HOW TO COMPLETE THIS TASK:
All of the data that follows is to be written out exactly, with images excluded.

INFORMATION GIVEN:
────────────────────────────────────────
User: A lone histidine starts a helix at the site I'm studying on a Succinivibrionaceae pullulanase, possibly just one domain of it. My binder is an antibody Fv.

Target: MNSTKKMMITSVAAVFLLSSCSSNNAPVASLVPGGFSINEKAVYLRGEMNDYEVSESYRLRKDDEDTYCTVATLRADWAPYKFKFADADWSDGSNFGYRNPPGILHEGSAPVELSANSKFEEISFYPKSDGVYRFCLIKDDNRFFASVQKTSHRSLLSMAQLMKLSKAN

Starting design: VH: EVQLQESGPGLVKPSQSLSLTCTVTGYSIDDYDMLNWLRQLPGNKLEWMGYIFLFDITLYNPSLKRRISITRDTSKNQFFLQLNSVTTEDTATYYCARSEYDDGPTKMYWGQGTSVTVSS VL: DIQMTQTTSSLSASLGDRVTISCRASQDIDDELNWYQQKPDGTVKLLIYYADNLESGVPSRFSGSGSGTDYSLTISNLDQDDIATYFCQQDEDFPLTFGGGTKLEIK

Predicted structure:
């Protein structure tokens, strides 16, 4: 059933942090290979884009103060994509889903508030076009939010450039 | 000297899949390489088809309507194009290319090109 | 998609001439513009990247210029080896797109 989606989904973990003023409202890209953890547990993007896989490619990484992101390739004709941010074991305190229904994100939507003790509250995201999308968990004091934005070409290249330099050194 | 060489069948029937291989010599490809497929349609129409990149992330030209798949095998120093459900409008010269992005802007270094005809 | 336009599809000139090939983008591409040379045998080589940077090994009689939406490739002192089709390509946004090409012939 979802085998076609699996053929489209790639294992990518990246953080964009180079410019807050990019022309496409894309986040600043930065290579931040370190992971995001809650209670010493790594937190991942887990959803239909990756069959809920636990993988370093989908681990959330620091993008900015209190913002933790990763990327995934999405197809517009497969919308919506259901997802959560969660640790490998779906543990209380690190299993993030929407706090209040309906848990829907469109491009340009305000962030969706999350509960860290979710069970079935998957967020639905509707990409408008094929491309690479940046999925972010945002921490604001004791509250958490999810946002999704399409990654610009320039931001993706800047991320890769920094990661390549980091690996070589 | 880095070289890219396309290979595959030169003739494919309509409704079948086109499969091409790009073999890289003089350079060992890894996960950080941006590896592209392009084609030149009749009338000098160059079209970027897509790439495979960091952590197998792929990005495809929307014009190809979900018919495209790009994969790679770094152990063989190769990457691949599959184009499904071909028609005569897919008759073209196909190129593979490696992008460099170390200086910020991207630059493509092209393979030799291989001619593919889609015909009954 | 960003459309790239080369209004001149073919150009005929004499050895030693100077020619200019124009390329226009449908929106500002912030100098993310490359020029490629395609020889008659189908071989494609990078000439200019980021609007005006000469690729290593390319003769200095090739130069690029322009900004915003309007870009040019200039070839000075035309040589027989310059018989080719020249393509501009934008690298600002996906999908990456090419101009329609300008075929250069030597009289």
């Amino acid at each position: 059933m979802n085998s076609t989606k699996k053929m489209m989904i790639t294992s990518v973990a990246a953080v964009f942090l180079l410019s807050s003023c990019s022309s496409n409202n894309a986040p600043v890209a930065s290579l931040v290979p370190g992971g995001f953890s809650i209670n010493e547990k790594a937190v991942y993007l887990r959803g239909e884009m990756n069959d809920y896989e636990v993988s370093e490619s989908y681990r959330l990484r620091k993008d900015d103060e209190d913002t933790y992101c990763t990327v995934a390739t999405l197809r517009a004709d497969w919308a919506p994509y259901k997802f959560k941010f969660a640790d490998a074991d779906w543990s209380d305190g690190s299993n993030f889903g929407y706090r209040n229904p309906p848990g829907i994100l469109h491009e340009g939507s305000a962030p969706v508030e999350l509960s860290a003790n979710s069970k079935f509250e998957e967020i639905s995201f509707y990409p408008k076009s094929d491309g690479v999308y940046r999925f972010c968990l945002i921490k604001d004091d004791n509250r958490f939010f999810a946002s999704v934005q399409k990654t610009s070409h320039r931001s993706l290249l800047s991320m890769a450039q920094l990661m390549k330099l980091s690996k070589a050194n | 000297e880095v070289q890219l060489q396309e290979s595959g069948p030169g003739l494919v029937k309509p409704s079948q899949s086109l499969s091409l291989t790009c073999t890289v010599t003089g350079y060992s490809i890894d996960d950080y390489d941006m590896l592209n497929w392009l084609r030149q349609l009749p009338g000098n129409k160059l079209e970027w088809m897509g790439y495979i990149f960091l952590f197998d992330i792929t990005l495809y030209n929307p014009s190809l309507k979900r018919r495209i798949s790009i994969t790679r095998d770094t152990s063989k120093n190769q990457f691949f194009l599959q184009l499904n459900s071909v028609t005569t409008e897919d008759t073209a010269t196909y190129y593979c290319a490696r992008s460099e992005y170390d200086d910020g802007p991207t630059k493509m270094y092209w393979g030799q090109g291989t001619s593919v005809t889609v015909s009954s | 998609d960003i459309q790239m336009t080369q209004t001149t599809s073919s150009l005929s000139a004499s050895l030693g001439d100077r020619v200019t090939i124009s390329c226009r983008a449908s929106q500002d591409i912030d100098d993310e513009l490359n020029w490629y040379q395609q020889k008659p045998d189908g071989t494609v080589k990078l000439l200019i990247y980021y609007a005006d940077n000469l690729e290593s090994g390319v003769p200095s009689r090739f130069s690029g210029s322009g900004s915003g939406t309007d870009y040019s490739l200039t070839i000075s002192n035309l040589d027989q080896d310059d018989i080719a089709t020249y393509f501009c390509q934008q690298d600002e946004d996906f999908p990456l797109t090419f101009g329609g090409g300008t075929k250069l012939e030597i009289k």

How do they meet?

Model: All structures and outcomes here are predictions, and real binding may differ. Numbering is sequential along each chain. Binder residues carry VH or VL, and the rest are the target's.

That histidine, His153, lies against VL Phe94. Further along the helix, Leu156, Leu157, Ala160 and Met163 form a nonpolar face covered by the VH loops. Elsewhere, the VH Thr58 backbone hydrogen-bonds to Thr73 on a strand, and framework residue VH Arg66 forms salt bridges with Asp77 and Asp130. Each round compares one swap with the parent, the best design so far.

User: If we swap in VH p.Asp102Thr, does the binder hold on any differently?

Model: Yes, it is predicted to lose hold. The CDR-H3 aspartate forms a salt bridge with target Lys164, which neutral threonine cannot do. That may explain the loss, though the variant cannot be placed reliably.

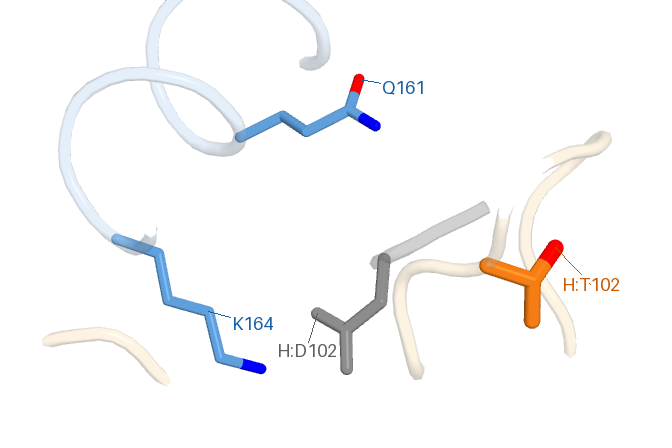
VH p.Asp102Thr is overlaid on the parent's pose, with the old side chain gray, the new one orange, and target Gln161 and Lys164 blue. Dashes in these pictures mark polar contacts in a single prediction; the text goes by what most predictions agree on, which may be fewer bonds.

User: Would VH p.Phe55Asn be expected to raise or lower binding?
────────────────────────────────────────
THE ANSWER:
User: A lone histidine starts a helix at the site I'm studying on a Succinivibrionaceae pullulanase, possibly just one domain of it. My binder is an antibody Fv.

Target: MNSTKKMMITSVAAVFLLSSCSSNNAPVASLVPGGFSINEKAVYLRGEMNDYEVSESYRLRKDDEDTYCTVATLRADWAPYKFKFADADWSDGSNFGYRNPPGILHEGSAPVELSANSKFEEISFYPKSDGVYRFCLIKDDNRFFASVQKTSHRSLLSMAQLMKLSKAN

Starting design: VH: EVQLQESGPGLVKPSQSLSLTCTVTGYSIDDYDMLNWLRQLPGNKLEWMGYIFLFDITLYNPSLKRRISITRDTSKNQFFLQLNSVTTEDTATYYCARSEYDDGPTKMYWGQGTSVTVSS VL: DIQMTQTTSSLSASLGDRVTISCRASQDIDDELNWYQQKPDGTVKLLIYYADNLESGVPSRFSGSGSGTDYSLTISNLDQDDIATYFCQQDEDFPLTFGGGTKLEIK

Predicted structure:
């Protein structure tokens, strides 16, 4: 059933942090290979884009103060994509889903508030076009939010450039 | 000297899949390489088809309507194009290319090109 | 998609001439513009990247210029080896797109 989606989904973990003023409202890209953890547990993007896989490619990484992101390739004709941010074991305190229904994100939507003790509250995201999308968990004091934005070409290249330099050194 | 060489069948029937291989010599490809497929349609129409990149992330030209798949095998120093459900409008010269992005802007270094005809 | 336009599809000139090939983008591409040379045998080589940077090994009689939406490739002192089709390509946004090409012939 979802085998076609699996053929489209790639294992990518990246953080964009180079410019807050990019022309496409894309986040600043930065290579931040370190992971995001809650209670010493790594937190991942887990959803239909990756069959809920636990993988370093989908681990959330620091993008900015209190913002933790990763990327995934999405197809517009497969919308919506259901997802959560969660640790490998779906543990209380690190299993993030929407706090209040309906848990829907469109491009340009305000962030969706999350509960860290979710069970079935998957967020639905509707990409408008094929491309690479940046999925972010945002921490604001004791509250958490999810946002999704399409990654610009320039931001993706800047991320890769920094990661390549980091690996070589 | 880095070289890219396309290979595959030169003739494919309509409704079948086109499969091409790009073999890289003089350079060992890894996960950080941006590896592209392009084609030149009749009338000098160059079209970027897509790439495979960091952590197998792929990005495809929307014009190809979900018919495209790009994969790679770094152990063989190769990457691949599959184009499904071909028609005569897919008759073209196909190129593979490696992008460099170390200086910020991207630059493509092209393979030799291989001619593919889609015909009954 | 960003459309790239080369209004001149073919150009005929004499050895030693100077020619200019124009390329226009449908929106500002912030100098993310490359020029490629395609020889008659189908071989494609990078000439200019980021609007005006000469690729290593390319003769200095090739130069690029322009900004915003309007870009040019200039070839000075035309040589027989310059018989080719020249393509501009934008690298600002996906999908990456090419101009329609300008075929250069030597009289």
């Amino acid at each position: 059933m979802n085998s076609t989606k699996k053929m489209m989904i790639t294992s990518v973990a990246a953080v964009f942090l180079l410019s807050s003023c990019s022309s496409n409202n894309a986040p600043v890209a930065s290579l931040v290979p370190g992971g995001f953890s809650i209670n010493e547990k790594a937190v991942y993007l887990r959803g239909e884009m990756n069959d809920y896989e636990v993988s370093e490619s989908y681990r959330l990484r620091k993008d900015d103060e209190d913002t933790y992101c990763t990327v995934a390739t999405l197809r517009a004709d497969w919308a919506p994509y259901k997802f959560k941010f969660a640790d490998a074991d779906w543990s209380d305190g690190s299993n993030f889903g929407y706090r209040n229904p309906p848990g829907i994100l469109h491009e340009g939507s305000a962030p969706v508030e999350l509960s860290a003790n979710s069970k079935f509250e998957e967020i639905s995201f509707y990409p408008k076009s094929d491309g690479v999308y940046r999925f972010c968990l945002i921490k604001d004091d004791n509250r958490f939010f999810a946002s999704v934005q399409k990654t610009s070409h320039r931001s993706l290249l800047s991320m890769a450039q920094l990661m390549k330099l980091s690996k070589a050194n | 000297e880095v070289q890219l060489q396309e290979s595959g069948p030169g003739l494919v029937k309509p409704s079948q899949s086109l499969s091409l291989t790009c073999t890289v010599t003089g350079y060992s490809i890894d996960d950080y390489d941006m590896l592209n497929w392009l084609r030149q349609l009749p009338g000098n129409k160059l079209e970027w088809m897509g790439y495979i990149f960091l952590f197998d992330i792929t990005l495809y030209n929307p014009s190809l309507k979900r018919r495209i798949s790009i994969t790679r095998d770094t152990s063989k120093n190769q990457f691949f194009l599959q184009l499904n459900s071909v028609t005569t409008e897919d008759t073209a010269t196909y190129y593979c290319a490696r992008s460099e992005y170390d200086d910020g802007p991207t630059k493509m270094y092209w393979g030799q090109g291989t001619s593919v005809t889609v015909s009954s | 998609d960003i459309q790239m336009t080369q209004t001149t599809s073919s150009l005929s000139a004499s050895l030693g001439d100077r020619v200019t090939i124009s390329c226009r983008a449908s929106q500002d591409i912030d100098d993310e513009l490359n020029w490629y040379q395609q020889k008659p045998d189908g071989t494609v080589k990078l000439l200019i990247y980021y609007a005006d940077n000469l690729e290593s090994g390319v003769p200095s009689r090739f130069s690029g210029s322009g900004s915003g939406t309007d870009y040019s490739l200039t070839i000075s002192n035309l040589d027989q080896d310059d018989i080719a089709t020249y393509f501009c390509q934008q690298d600002e946004d996906f999908p990456l797109t090419f101009g329609g090409g300008t075929k250069l012939e030597i009289k």

How do they meet?

Model: All structures and outcomes here are predictions, and real binding may differ. Numbering is sequential along each chain. Binder residues carry VH or VL, and the rest are the target's.

That histidine, His153, lies against VL Phe94. Further along the helix, Leu156, Leu157, Ala160 and Met163 form a nonpolar face covered by the VH loops. Elsewhere, the VH Thr58 backbone hydrogen-bonds to Thr73 on a strand, and framework residue VH Arg66 forms salt bridges with Asp77 and Asp130. Each round compares one swap with the parent, the best design so far.

User: If we swap in VH p.Asp102Thr, does the binder hold on any differently?

Model: Yes, it is predicted to lose hold. The CDR-H3 aspartate forms a salt bridge with target Lys164, which neutral threonine cannot do. That may explain the loss, though the variant cannot be placed reliably.

VH p.Asp102Thr is overlaid on the parent's pose, with the old side chain gray, the new one orange, and target Gln161 and Lys164 blue. Dashes in these pictures mark polar contacts in a single prediction; the text goes by what most predictions agree on, which may be fewer bonds.

User: Would VH p.Phe55Asn be expected to raise or lower binding?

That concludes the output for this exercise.